WORK REQUIRED
Below are the records; repeat exactly their lines between the line holding "In the template, binder P3" and the line holding "## P3E, L18F and L50F", inclusive, skipping the pictures.
* * * * * * *
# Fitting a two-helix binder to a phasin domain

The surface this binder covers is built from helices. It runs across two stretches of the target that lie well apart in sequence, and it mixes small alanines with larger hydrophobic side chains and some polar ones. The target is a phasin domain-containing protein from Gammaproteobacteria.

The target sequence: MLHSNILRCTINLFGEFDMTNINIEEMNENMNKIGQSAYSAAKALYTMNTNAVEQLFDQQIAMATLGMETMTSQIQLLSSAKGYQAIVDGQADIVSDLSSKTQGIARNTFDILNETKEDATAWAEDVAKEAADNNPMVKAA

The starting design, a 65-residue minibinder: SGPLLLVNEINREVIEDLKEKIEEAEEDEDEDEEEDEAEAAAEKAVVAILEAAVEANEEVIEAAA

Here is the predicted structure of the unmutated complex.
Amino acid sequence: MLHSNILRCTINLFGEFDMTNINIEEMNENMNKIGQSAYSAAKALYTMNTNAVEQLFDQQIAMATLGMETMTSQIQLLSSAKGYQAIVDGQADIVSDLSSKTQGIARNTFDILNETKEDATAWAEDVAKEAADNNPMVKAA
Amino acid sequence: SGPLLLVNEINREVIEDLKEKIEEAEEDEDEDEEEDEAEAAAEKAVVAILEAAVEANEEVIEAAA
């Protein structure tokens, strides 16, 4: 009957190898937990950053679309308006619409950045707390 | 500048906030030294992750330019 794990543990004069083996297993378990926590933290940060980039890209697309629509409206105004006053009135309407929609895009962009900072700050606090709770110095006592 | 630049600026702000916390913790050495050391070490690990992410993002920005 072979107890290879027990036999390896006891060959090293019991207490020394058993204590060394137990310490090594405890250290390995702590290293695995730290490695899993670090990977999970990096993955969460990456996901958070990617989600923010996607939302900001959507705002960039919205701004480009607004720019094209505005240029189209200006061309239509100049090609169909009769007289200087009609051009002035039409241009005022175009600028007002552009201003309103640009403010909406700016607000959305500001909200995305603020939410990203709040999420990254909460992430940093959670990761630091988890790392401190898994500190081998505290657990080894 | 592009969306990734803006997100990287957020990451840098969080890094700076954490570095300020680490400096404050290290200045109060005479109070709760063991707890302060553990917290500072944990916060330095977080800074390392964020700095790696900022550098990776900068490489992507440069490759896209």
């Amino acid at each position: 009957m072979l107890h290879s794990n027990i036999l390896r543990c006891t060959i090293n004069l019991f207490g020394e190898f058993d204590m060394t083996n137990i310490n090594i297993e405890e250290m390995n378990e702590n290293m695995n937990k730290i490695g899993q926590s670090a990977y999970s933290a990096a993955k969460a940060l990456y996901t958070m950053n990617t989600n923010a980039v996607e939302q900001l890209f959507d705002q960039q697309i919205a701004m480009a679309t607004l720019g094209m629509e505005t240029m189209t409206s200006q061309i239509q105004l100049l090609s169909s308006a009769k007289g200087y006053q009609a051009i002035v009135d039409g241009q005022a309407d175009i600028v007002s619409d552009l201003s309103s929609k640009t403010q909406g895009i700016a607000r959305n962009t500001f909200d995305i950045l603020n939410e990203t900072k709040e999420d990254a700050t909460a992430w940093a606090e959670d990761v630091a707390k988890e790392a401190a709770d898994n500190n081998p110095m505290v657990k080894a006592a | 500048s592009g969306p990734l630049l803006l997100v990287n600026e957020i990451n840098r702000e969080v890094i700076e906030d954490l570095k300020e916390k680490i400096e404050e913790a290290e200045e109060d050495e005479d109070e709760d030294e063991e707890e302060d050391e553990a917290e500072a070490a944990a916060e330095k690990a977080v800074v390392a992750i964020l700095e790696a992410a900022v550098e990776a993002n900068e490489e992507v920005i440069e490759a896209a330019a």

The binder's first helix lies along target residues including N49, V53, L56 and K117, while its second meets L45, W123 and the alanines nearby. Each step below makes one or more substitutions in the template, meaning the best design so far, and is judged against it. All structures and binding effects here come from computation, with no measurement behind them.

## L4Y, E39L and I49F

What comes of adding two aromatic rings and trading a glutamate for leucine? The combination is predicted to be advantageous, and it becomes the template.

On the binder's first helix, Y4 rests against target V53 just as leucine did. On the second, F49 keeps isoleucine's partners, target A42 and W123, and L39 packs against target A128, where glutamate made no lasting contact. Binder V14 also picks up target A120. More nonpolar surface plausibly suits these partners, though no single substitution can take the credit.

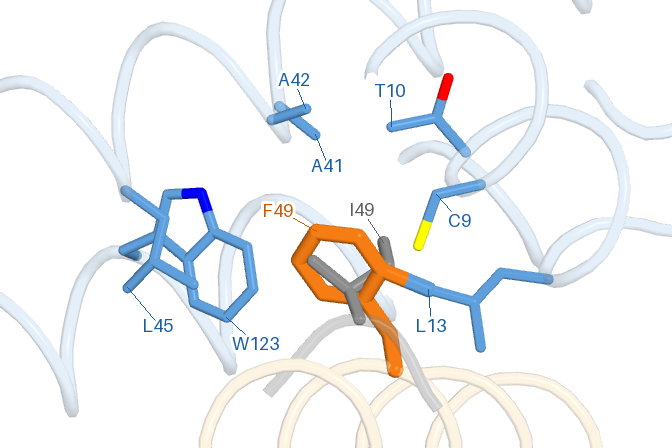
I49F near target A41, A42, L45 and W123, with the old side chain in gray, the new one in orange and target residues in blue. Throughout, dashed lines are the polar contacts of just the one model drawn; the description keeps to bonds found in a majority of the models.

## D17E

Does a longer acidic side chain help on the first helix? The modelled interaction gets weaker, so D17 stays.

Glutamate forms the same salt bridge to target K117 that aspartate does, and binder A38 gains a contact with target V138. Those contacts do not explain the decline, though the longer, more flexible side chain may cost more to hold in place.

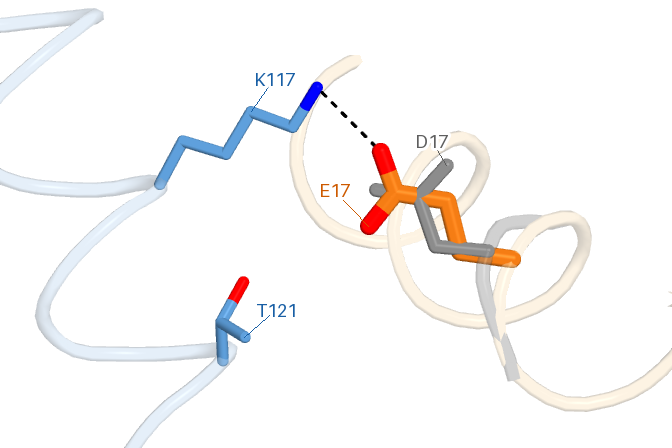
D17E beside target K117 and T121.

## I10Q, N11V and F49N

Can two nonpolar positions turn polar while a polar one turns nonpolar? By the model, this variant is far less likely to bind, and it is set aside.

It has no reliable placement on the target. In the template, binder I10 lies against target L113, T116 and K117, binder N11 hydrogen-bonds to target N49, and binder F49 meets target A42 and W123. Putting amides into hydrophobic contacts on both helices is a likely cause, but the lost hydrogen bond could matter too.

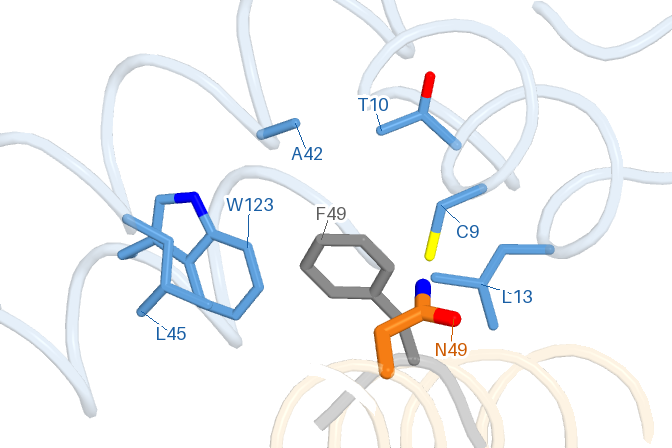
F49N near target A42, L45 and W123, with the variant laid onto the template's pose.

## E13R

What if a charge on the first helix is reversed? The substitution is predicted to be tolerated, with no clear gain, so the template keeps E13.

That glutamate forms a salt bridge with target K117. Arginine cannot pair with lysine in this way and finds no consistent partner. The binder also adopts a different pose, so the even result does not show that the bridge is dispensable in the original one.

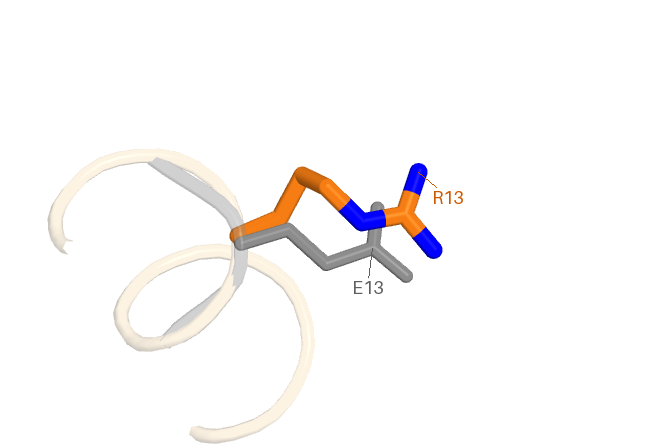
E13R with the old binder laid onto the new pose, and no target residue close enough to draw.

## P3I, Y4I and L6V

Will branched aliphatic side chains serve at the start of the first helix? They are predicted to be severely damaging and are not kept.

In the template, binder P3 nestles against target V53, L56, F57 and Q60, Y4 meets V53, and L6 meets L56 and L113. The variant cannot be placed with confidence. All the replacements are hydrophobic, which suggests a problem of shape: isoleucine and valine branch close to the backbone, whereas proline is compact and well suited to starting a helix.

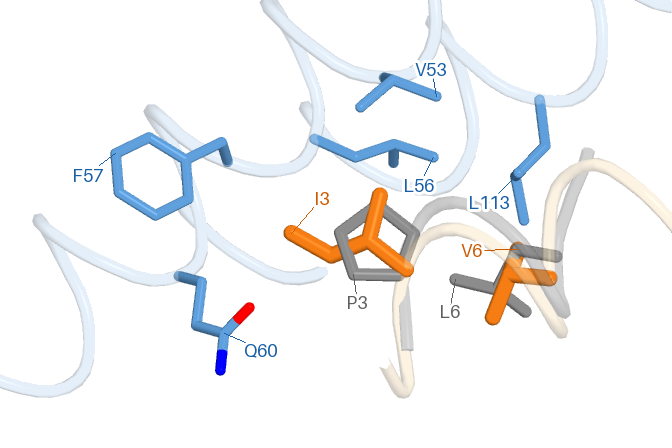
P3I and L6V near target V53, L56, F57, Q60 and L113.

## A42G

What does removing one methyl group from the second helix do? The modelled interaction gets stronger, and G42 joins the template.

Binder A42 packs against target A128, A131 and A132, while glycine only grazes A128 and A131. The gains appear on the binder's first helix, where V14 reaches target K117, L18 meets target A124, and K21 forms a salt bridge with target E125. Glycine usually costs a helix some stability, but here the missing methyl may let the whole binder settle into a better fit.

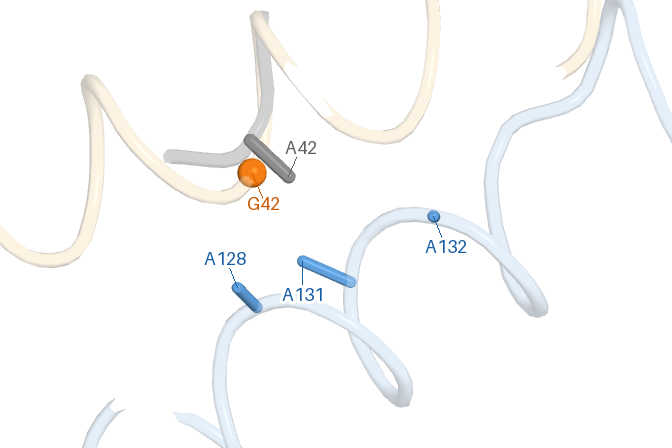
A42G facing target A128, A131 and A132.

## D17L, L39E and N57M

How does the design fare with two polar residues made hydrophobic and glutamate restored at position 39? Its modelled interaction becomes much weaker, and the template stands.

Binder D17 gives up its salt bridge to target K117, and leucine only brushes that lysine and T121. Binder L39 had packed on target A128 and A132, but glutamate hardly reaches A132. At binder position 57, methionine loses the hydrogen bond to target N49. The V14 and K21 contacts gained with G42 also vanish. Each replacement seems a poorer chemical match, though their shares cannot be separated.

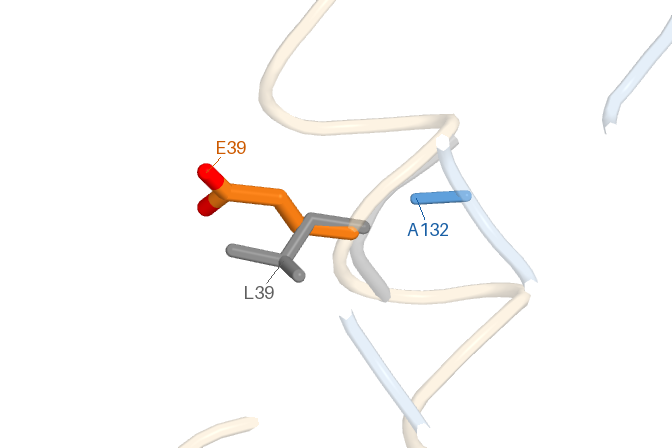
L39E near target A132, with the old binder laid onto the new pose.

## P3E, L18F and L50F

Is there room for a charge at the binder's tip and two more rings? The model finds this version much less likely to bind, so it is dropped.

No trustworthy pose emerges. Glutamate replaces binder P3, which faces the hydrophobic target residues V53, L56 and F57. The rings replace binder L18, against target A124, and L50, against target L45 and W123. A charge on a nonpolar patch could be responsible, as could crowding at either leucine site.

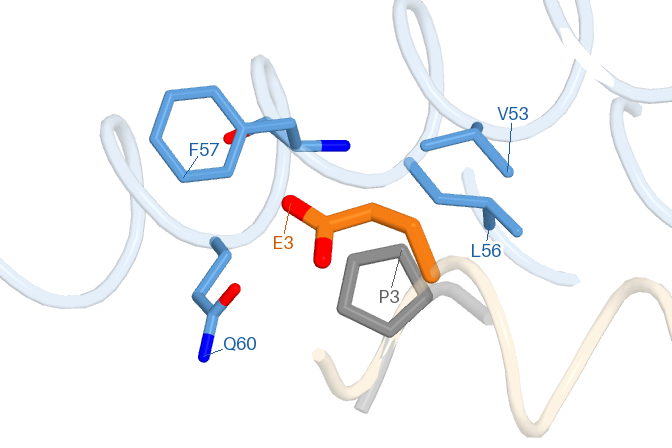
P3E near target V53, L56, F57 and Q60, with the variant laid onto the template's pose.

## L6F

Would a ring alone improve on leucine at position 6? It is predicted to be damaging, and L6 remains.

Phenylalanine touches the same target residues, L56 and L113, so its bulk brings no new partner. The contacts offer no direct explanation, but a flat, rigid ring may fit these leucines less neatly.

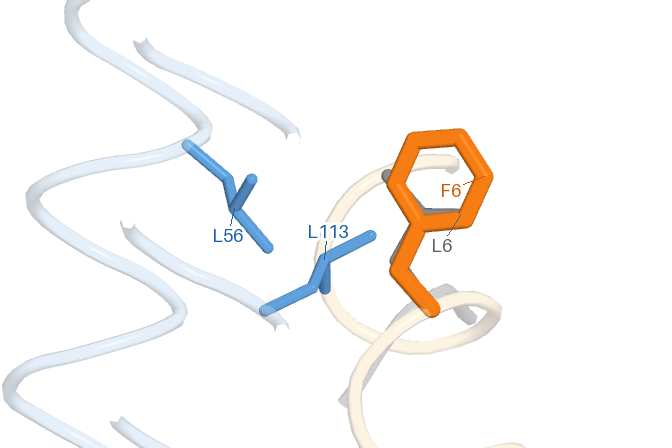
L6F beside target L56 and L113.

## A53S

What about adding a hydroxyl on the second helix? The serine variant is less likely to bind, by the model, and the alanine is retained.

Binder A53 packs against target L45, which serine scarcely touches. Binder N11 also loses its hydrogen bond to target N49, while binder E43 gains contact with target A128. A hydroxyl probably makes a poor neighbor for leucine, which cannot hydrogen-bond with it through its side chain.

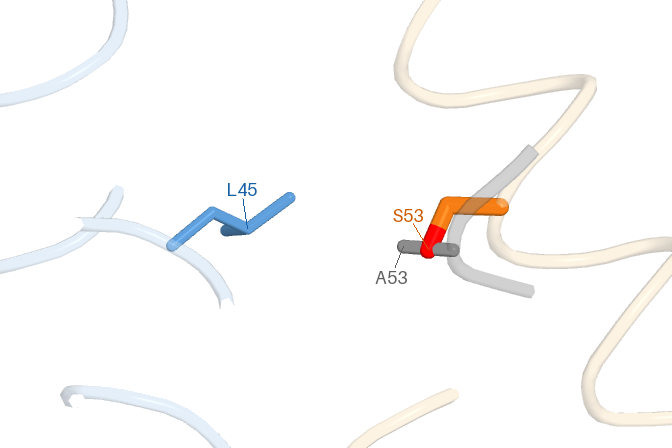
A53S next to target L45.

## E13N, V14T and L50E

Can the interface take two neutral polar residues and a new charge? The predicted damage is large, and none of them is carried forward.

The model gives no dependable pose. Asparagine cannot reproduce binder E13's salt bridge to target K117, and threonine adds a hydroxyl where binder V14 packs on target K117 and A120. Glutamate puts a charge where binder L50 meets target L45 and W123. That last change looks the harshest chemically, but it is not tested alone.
* * * * * * *
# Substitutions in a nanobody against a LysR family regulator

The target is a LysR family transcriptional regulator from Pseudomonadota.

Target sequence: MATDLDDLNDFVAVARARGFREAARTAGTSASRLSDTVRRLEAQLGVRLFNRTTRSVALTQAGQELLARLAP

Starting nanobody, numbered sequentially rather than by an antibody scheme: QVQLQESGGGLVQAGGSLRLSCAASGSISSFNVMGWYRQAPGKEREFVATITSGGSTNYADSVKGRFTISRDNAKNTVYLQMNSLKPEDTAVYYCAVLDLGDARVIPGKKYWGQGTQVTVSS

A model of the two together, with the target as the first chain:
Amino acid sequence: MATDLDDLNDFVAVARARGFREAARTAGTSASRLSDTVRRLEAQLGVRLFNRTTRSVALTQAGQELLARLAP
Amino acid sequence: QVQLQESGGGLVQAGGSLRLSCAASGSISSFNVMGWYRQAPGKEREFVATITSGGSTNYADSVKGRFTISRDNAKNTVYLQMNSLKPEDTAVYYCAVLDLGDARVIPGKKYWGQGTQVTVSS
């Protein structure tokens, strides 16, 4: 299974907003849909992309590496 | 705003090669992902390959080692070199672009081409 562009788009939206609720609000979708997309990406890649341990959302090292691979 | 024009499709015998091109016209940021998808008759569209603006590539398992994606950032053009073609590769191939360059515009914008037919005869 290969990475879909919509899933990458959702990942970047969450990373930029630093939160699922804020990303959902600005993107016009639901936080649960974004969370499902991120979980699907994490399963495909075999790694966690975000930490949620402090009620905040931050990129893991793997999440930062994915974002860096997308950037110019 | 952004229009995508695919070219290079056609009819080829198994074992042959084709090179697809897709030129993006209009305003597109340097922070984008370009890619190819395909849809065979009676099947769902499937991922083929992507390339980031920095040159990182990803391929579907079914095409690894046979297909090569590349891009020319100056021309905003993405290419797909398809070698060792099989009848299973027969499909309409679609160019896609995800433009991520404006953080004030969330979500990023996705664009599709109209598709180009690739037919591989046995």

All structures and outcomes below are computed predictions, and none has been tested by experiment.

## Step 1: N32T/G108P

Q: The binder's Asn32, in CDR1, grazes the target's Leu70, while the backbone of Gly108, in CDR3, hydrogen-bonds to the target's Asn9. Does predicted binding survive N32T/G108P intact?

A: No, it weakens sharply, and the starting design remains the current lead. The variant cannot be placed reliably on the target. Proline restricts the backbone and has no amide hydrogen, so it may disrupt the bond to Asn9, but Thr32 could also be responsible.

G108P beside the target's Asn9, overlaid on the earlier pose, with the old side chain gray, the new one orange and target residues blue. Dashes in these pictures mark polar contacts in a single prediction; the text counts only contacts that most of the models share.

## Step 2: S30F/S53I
* * * * * * *
ANSWER SPACE
In the template, binder P3 nestles against target V53, L56, F57 and Q60, Y4 meets V53, and L6 meets L56 and L113. The variant cannot be placed with confidence. All the replacements are hydrophobic, which suggests a problem of shape: isoleucine and valine branch close to the backbone, whereas proline is compact and well suited to starting a helix.

P3I and L6V near target V53, L56, F57, Q60 and L113.

## A42G

What does removing one methyl group from the second helix do? The modelled interaction gets stronger, and G42 joins the template.

Binder A42 packs against target A128, A131 and A132, while glycine only grazes A128 and A131. The gains appear on the binder's first helix, where V14 reaches target K117, L18 meets target A124, and K21 forms a salt bridge with target E125. Glycine usually costs a helix some stability, but here the missing methyl may let the whole binder settle into a better fit.

A42G facing target A128, A131 and A132.

## D17L, L39E and N57M

How does the design fare with two polar residues made hydrophobic and glutamate restored at position 39? Its modelled interaction becomes much weaker, and the template stands.

Binder D17 gives up its salt bridge to target K117, and leucine only brushes that lysine and T121. Binder L39 had packed on target A128 and A132, but glutamate hardly reaches A132. At binder position 57, methionine loses the hydrogen bond to target N49. The V14 and K21 contacts gained with G42 also vanish. Each replacement seems a poorer chemical match, though their shares cannot be separated.

L39E near target A132, with the old binder laid onto the new pose.

## P3E, L18F and L50F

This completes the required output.